[Dataset entries]
== Segment start ==

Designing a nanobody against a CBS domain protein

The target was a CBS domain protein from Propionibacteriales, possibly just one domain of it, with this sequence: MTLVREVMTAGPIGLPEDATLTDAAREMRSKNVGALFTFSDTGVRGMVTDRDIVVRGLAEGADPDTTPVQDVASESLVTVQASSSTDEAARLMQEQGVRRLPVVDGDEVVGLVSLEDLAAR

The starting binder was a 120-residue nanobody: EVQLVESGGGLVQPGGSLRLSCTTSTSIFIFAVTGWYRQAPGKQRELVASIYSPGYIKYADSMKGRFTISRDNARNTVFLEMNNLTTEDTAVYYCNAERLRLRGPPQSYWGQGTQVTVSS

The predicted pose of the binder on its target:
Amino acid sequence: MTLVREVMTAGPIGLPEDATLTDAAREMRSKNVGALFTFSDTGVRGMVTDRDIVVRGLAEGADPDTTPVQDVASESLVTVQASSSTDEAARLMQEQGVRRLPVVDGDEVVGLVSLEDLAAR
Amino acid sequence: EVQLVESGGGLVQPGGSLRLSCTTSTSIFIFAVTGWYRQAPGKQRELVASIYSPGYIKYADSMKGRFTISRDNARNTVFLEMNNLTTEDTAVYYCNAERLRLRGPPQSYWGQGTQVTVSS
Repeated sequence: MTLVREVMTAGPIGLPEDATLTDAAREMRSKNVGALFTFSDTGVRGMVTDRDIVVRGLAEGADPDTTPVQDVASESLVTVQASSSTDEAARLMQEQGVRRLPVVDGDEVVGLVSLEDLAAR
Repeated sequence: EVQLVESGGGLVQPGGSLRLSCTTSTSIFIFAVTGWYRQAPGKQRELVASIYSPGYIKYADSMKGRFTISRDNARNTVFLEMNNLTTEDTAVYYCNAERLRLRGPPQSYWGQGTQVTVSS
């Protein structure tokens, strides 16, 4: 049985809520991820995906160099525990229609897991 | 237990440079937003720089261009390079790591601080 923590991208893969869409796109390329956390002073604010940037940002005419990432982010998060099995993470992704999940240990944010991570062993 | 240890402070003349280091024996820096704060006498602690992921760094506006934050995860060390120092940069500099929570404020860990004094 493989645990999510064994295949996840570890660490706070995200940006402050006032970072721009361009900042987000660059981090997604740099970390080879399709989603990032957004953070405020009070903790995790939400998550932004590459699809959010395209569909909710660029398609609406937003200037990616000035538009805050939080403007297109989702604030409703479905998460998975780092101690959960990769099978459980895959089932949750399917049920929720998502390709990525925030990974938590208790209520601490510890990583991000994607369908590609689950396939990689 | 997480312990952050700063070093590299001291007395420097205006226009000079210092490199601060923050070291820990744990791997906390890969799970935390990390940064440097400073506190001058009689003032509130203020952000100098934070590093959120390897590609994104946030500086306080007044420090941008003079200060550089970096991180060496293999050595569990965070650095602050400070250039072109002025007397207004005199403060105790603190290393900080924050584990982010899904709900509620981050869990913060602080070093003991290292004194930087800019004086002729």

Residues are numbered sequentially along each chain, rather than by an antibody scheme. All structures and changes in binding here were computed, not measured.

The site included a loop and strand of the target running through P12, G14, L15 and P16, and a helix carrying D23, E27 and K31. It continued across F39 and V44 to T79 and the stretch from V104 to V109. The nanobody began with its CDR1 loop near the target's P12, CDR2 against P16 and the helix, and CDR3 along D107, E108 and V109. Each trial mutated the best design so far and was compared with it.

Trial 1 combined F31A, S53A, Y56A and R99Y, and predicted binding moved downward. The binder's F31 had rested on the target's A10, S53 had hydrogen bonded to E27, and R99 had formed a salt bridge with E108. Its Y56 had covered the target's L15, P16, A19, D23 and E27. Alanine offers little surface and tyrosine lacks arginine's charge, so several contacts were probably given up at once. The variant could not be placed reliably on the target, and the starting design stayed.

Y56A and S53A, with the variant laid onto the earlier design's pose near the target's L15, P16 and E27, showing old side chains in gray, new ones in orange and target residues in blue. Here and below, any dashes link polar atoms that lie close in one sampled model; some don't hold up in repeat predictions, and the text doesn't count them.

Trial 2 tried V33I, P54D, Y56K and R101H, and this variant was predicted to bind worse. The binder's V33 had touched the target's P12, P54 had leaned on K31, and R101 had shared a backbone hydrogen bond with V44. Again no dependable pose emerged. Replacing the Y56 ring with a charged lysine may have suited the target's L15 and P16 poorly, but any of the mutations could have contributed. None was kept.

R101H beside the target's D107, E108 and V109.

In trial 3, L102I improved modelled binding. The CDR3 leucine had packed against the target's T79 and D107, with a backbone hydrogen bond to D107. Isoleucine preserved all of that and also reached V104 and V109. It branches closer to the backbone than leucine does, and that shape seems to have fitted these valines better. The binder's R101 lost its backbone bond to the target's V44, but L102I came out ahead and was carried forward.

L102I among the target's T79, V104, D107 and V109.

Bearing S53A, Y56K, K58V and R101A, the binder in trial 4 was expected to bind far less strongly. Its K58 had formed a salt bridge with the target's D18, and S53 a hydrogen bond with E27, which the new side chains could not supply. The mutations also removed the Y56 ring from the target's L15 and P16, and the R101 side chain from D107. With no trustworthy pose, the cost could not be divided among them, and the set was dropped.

== Segment end ==

Repeat, exactly as they stand above, the lines from the line with "Y56A and S53A, with" to the line with "R101H beside the", both lines included.

RESULT FOR THIS EXERCISE >>
Y56A and S53A, with the variant laid onto the earlier design's pose near the target's L15, P16 and E27, showing old side chains in gray, new ones in orange and target residues in blue. Here and below, any dashes link polar atoms that lie close in one sampled model; some don't hold up in repeat predictions, and the text doesn't count them.

Trial 2 tried V33I, P54D, Y56K and R101H, and this variant was predicted to bind worse. The binder's V33 had touched the target's P12, P54 had leaned on K31, and R101 had shared a backbone hydrogen bond with V44. Again no dependable pose emerged. Replacing the Y56 ring with a charged lysine may have suited the target's L15 and P16 poorly, but any of the mutations could have contributed. None was kept.

R101H beside the target's D107, E108 and V109.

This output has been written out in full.